▽

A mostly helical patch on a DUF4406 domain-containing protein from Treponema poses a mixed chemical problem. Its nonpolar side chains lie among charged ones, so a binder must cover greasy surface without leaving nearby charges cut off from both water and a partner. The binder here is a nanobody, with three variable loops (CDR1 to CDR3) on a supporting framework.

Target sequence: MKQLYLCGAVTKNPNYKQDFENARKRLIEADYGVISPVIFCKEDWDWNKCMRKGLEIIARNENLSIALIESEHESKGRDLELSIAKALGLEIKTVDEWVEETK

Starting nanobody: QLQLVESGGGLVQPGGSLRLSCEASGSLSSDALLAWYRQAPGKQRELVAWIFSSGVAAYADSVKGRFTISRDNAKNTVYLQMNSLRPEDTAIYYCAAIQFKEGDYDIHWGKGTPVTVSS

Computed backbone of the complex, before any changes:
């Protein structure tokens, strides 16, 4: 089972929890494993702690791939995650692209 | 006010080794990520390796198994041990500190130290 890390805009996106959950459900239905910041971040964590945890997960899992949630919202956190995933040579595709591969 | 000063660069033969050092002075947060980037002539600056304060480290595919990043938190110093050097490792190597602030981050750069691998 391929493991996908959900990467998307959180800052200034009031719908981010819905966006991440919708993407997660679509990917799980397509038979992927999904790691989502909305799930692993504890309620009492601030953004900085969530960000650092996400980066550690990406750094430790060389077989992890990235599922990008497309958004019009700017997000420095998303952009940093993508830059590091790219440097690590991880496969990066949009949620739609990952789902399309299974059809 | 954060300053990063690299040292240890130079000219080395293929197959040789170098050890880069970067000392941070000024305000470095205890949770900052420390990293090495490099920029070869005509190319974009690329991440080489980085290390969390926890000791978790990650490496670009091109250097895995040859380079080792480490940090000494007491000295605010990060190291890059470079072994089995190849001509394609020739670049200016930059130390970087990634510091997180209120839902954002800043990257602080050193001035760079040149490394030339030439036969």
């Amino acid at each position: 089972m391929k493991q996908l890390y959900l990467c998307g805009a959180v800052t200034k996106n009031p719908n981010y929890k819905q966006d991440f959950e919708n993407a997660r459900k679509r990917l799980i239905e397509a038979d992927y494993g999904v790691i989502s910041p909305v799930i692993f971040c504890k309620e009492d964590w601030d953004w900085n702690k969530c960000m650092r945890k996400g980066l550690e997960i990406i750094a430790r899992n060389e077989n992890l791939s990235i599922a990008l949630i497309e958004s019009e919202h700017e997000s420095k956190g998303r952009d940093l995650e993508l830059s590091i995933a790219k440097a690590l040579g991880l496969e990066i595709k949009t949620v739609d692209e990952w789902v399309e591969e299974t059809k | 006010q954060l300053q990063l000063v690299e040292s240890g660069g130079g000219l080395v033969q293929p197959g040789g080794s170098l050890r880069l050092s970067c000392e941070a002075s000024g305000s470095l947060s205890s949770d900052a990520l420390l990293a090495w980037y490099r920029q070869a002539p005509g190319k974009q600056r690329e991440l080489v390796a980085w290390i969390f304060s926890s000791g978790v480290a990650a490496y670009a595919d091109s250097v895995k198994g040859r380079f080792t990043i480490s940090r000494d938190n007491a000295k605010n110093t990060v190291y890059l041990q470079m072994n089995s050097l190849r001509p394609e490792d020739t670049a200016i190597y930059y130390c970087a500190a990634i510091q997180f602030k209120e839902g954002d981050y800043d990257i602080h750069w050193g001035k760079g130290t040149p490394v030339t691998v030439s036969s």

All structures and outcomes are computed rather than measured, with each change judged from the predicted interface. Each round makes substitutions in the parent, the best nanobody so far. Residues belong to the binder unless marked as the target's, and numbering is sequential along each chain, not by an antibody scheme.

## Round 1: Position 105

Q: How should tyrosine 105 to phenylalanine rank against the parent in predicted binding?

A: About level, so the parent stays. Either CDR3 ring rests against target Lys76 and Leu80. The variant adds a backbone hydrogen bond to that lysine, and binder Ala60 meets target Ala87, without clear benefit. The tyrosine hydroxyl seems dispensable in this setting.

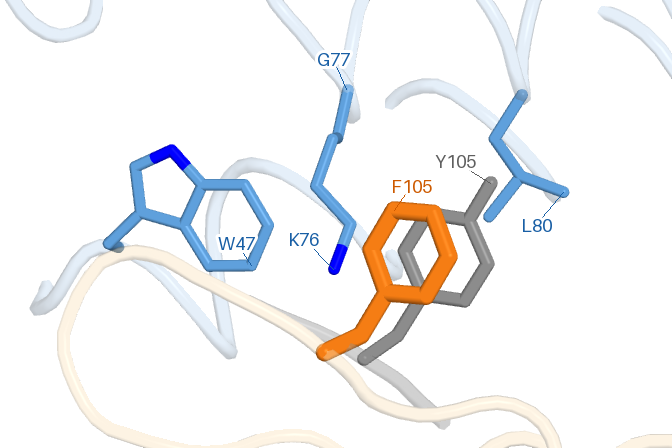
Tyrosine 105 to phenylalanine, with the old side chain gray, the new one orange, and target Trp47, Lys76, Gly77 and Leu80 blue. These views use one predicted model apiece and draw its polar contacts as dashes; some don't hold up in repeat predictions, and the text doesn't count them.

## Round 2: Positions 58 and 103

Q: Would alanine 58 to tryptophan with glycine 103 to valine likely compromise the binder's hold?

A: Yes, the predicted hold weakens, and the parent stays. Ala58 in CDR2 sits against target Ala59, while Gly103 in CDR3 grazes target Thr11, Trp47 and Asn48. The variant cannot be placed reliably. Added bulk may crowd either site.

△
▽

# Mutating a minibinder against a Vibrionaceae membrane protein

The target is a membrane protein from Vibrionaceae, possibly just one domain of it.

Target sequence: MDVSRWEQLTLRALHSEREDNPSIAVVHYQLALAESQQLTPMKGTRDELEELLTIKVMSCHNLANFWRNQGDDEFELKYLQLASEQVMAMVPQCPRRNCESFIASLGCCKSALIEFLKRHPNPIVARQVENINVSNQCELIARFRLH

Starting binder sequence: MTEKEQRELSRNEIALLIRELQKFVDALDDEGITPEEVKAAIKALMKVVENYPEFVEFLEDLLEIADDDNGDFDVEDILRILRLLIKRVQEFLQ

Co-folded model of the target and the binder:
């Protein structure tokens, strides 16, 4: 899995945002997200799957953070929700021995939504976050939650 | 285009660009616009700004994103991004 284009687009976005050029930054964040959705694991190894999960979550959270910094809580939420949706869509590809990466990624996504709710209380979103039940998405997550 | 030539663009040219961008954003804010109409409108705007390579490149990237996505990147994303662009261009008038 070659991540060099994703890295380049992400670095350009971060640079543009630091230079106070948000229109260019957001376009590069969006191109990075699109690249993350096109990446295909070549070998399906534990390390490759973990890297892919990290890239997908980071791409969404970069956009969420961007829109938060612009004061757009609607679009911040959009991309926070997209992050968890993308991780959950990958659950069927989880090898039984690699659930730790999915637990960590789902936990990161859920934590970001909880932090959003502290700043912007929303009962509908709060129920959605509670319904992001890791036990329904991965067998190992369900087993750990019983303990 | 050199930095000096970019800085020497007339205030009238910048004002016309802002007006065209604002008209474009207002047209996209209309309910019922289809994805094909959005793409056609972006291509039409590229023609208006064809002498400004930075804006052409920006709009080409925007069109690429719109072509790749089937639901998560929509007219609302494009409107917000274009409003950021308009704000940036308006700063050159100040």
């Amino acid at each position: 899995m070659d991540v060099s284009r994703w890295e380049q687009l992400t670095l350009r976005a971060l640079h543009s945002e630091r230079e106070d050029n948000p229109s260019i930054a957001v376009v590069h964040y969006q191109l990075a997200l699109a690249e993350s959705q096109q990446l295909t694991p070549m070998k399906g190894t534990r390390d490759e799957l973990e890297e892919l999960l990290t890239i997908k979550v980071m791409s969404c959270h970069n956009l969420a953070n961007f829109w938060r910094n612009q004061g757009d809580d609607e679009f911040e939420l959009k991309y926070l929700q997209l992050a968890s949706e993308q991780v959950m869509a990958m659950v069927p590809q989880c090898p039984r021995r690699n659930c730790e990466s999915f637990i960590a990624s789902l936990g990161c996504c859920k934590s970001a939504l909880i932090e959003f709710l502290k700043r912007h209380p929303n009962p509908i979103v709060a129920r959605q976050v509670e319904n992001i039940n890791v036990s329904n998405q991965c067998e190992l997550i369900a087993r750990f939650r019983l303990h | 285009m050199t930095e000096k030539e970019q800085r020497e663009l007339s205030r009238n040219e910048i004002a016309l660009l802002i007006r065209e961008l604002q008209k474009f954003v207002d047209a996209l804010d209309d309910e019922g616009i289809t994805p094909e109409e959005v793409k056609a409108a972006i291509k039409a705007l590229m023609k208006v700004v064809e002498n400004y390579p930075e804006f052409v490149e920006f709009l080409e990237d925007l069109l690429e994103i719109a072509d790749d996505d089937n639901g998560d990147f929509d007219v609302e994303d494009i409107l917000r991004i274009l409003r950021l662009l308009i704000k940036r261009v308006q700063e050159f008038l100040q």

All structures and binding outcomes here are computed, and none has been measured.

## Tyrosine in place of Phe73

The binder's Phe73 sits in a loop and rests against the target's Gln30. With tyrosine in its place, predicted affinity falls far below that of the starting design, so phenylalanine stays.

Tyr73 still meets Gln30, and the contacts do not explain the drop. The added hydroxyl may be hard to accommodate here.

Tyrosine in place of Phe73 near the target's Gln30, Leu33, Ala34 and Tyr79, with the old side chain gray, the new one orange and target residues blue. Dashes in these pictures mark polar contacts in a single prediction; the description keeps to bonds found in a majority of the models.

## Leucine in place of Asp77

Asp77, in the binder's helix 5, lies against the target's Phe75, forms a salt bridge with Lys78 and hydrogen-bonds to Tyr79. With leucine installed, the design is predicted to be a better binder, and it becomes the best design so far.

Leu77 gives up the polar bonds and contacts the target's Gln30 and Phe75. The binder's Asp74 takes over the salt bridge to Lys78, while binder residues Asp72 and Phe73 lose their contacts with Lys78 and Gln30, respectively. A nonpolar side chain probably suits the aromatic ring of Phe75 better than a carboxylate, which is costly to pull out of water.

△
▽

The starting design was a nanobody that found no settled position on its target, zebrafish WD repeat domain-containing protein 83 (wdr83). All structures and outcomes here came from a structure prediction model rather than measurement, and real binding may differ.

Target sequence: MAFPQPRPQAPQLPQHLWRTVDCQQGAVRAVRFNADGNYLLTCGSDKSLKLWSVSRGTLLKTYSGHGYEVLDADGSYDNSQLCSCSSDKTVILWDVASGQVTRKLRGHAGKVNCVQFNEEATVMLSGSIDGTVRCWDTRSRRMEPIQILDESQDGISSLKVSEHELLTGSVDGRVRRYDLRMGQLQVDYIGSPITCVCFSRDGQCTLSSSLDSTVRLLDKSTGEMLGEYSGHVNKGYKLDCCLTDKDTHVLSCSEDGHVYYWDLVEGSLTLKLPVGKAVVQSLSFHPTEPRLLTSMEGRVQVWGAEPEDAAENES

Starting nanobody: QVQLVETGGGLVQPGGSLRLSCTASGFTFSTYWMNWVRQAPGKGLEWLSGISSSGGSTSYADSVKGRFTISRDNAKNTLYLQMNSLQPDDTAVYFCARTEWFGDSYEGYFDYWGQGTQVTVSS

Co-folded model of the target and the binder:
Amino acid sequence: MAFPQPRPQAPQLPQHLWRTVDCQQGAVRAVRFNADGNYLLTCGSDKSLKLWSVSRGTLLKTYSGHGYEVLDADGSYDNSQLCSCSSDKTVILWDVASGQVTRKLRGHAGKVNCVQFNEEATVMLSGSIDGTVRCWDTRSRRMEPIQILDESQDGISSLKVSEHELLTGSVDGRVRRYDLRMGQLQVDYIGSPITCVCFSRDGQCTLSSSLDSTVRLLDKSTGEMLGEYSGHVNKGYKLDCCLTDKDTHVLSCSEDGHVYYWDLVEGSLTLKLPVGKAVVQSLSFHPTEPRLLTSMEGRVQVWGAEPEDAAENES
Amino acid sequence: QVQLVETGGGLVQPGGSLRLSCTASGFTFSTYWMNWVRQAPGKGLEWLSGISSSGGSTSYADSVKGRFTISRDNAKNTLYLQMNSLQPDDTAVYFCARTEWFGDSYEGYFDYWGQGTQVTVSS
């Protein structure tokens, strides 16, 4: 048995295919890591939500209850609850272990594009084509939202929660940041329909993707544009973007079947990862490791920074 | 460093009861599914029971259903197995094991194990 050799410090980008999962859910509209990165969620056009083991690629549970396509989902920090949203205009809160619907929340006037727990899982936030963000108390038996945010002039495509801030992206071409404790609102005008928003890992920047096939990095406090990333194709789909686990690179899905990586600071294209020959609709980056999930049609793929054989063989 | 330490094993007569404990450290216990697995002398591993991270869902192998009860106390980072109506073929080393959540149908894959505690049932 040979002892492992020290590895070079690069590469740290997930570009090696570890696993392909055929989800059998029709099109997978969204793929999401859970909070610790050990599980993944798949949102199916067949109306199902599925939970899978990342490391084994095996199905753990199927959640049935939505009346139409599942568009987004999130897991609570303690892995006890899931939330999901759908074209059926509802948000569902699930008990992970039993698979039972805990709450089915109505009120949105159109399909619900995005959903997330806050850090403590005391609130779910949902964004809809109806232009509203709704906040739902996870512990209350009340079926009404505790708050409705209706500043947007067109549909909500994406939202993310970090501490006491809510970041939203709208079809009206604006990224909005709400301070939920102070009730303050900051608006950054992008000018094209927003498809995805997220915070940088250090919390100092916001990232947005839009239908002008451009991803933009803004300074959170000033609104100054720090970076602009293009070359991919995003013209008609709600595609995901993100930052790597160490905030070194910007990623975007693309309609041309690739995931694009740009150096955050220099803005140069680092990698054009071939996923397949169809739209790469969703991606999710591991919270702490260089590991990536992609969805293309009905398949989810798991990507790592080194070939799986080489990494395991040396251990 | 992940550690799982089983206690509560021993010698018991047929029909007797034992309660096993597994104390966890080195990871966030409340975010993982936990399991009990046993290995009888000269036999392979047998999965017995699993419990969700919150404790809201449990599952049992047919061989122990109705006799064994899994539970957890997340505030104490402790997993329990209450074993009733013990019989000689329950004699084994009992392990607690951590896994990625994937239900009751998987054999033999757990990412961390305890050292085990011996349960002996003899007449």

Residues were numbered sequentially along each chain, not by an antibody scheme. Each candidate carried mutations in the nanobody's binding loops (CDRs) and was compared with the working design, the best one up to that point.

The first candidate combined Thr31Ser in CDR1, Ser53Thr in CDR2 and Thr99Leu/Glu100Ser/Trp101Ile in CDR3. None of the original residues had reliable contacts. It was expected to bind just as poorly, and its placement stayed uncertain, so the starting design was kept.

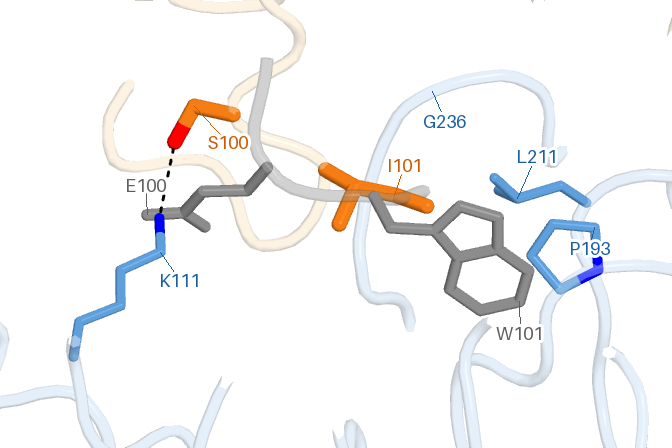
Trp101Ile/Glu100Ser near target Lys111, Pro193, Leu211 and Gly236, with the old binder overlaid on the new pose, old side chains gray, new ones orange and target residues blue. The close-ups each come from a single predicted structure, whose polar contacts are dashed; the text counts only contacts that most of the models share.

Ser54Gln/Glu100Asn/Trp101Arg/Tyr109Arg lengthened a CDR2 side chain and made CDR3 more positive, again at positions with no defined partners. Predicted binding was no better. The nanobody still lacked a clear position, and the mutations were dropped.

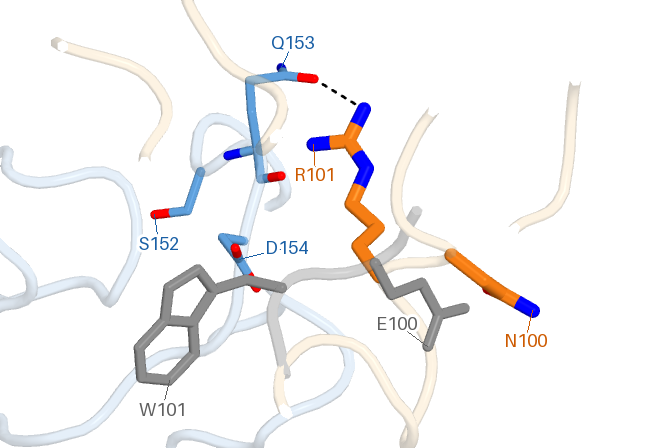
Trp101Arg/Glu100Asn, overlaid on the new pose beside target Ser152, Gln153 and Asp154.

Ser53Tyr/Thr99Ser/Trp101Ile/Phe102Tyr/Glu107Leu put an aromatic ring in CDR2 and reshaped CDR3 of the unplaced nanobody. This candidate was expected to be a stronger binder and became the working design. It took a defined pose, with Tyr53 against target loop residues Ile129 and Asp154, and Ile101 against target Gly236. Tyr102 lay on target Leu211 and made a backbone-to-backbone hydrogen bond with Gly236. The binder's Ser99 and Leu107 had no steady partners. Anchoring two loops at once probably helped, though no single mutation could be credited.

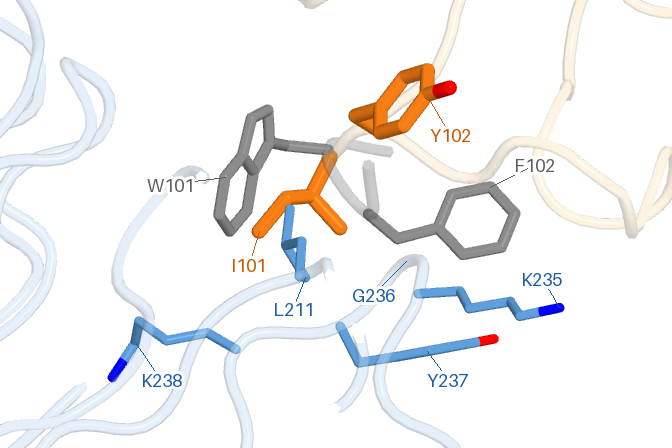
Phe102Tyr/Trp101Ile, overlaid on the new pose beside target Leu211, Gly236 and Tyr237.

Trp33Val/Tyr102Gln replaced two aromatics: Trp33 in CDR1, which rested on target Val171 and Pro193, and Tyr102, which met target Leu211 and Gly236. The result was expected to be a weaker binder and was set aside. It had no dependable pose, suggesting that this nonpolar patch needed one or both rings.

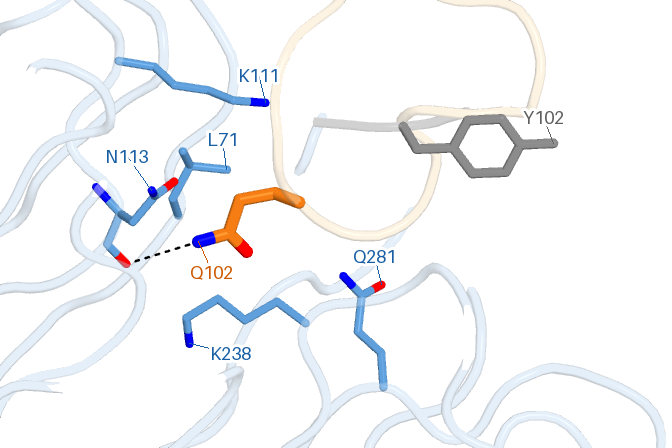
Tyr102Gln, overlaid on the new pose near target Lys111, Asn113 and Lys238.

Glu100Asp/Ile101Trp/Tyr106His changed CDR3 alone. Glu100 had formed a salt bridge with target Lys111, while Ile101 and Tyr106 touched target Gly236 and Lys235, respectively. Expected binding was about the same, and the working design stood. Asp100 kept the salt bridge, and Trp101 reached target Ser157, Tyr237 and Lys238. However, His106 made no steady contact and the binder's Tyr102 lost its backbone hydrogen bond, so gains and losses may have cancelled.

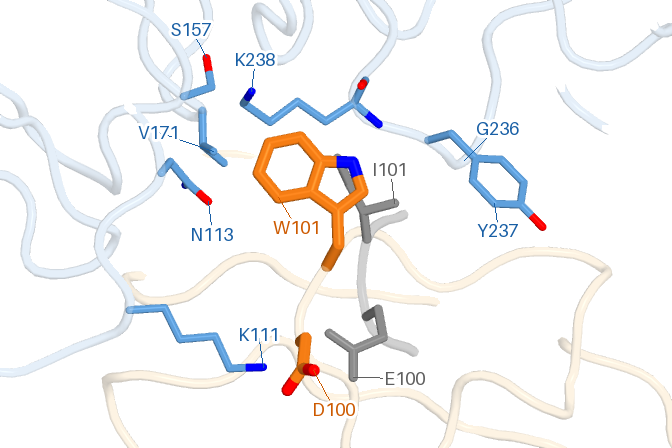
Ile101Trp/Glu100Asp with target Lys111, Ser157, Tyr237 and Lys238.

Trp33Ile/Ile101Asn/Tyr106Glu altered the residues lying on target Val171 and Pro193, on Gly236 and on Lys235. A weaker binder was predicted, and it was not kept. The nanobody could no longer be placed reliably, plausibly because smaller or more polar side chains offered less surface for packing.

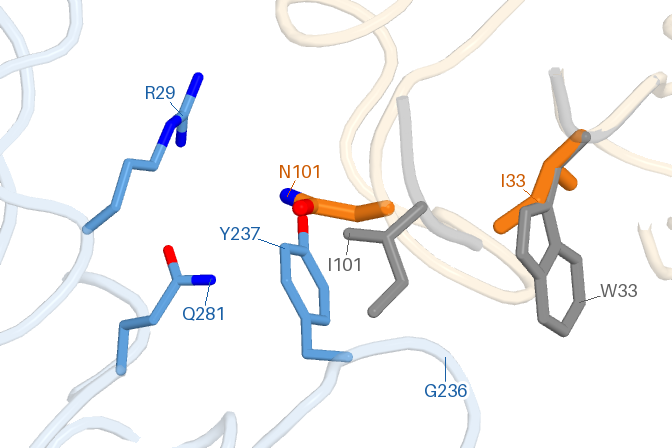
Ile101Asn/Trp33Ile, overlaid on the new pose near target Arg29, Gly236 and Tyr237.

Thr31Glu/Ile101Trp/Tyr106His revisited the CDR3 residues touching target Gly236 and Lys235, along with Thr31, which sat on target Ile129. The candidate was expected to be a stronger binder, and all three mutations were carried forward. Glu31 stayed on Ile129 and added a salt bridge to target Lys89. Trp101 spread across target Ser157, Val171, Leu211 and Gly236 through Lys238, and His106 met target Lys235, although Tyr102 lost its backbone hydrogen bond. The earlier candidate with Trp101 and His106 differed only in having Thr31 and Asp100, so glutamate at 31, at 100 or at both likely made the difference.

△

EXERCISE REQUIREMENTS.
Gather from the entries above all lines that include the string "domain".

RESULT FOR THIS EXERCISE.
A mostly helical patch on a DUF4406 domain-containing protein from Treponema poses a mixed chemical problem. Its nonpolar side chains lie among charged ones, so a binder must cover greasy surface without leaving nearby charges cut off from both water and a partner. The binder here is a nanobody, with three variable loops (CDR1 to CDR3) on a supporting framework.
The target is a membrane protein from Vibrionaceae, possibly just one domain of it.
The starting design was a nanobody that found no settled position on its target, zebrafish WD repeat domain-containing protein 83 (wdr83). All structures and outcomes here came from a structure prediction model rather than measurement, and real binding may differ.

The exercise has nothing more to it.